§ **INSTRUCTIONS FOR THE TASK**
Using the records below, find every line that includes "stays" and copy it.
________
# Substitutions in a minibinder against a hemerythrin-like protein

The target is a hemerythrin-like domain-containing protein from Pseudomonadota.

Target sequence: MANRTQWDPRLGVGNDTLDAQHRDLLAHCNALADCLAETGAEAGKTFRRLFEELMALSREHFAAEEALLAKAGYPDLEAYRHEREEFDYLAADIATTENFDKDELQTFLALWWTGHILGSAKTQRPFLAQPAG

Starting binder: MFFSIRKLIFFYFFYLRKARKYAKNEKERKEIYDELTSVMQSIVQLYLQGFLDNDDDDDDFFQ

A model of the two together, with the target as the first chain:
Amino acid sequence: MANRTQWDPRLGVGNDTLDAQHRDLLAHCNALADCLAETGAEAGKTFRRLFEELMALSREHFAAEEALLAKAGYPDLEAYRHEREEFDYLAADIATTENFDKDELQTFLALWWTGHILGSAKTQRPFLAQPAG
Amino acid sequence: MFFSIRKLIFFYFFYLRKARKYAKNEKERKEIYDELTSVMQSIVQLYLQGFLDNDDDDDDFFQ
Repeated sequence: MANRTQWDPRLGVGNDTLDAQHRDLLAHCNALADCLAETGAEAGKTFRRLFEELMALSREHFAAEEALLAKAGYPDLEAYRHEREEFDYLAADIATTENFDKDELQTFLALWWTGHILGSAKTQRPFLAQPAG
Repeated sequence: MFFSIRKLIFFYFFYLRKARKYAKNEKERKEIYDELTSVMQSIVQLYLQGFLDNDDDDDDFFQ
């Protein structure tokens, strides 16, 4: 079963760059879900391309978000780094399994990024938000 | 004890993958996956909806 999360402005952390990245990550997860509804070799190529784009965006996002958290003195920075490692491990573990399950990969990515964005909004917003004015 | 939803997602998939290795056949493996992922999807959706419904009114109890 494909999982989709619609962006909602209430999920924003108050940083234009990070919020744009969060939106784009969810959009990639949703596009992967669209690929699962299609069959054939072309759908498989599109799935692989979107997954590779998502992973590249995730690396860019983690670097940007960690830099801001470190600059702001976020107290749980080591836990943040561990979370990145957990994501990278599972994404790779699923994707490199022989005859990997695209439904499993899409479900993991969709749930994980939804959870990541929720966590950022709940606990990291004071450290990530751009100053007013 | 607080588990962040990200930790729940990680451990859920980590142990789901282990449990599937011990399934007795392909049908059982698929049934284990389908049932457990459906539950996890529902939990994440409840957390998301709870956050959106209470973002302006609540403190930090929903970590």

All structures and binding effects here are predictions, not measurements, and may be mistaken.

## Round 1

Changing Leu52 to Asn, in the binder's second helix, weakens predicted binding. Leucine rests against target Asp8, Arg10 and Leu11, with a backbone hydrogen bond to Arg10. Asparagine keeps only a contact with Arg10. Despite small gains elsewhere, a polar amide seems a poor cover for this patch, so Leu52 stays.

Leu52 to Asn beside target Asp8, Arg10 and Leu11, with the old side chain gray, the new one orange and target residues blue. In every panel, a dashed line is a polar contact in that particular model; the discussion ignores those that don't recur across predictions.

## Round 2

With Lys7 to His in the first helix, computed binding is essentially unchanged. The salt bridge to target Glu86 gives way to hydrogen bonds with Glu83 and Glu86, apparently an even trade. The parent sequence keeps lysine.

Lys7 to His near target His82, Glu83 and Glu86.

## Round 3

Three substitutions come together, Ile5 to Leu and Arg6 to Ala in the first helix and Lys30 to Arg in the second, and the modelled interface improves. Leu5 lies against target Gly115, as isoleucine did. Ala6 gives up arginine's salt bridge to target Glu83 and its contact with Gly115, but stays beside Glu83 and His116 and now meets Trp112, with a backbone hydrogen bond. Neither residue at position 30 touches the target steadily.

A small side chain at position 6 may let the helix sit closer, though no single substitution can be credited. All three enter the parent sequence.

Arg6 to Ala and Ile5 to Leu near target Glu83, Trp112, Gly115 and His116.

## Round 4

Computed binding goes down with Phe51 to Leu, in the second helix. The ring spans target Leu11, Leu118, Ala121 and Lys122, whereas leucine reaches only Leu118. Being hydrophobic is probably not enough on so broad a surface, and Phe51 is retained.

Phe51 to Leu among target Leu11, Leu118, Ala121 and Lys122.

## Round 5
________
§ **WRITTEN SOLUTION**
Changing Leu52 to Asn, in the binder's second helix, weakens predicted binding. Leucine rests against target Asp8, Arg10 and Leu11, with a backbone hydrogen bond to Arg10. Asparagine keeps only a contact with Arg10. Despite small gains elsewhere, a polar amide seems a poor cover for this patch, so Leu52 stays.
Three substitutions come together, Ile5 to Leu and Arg6 to Ala in the first helix and Lys30 to Arg in the second, and the modelled interface improves. Leu5 lies against target Gly115, as isoleucine did. Ala6 gives up arginine's salt bridge to target Glu83 and its contact with Gly115, but stays beside Glu83 and His116 and now meets Trp112, with a backbone hydrogen bond. Neither residue at position 30 touches the target steadily.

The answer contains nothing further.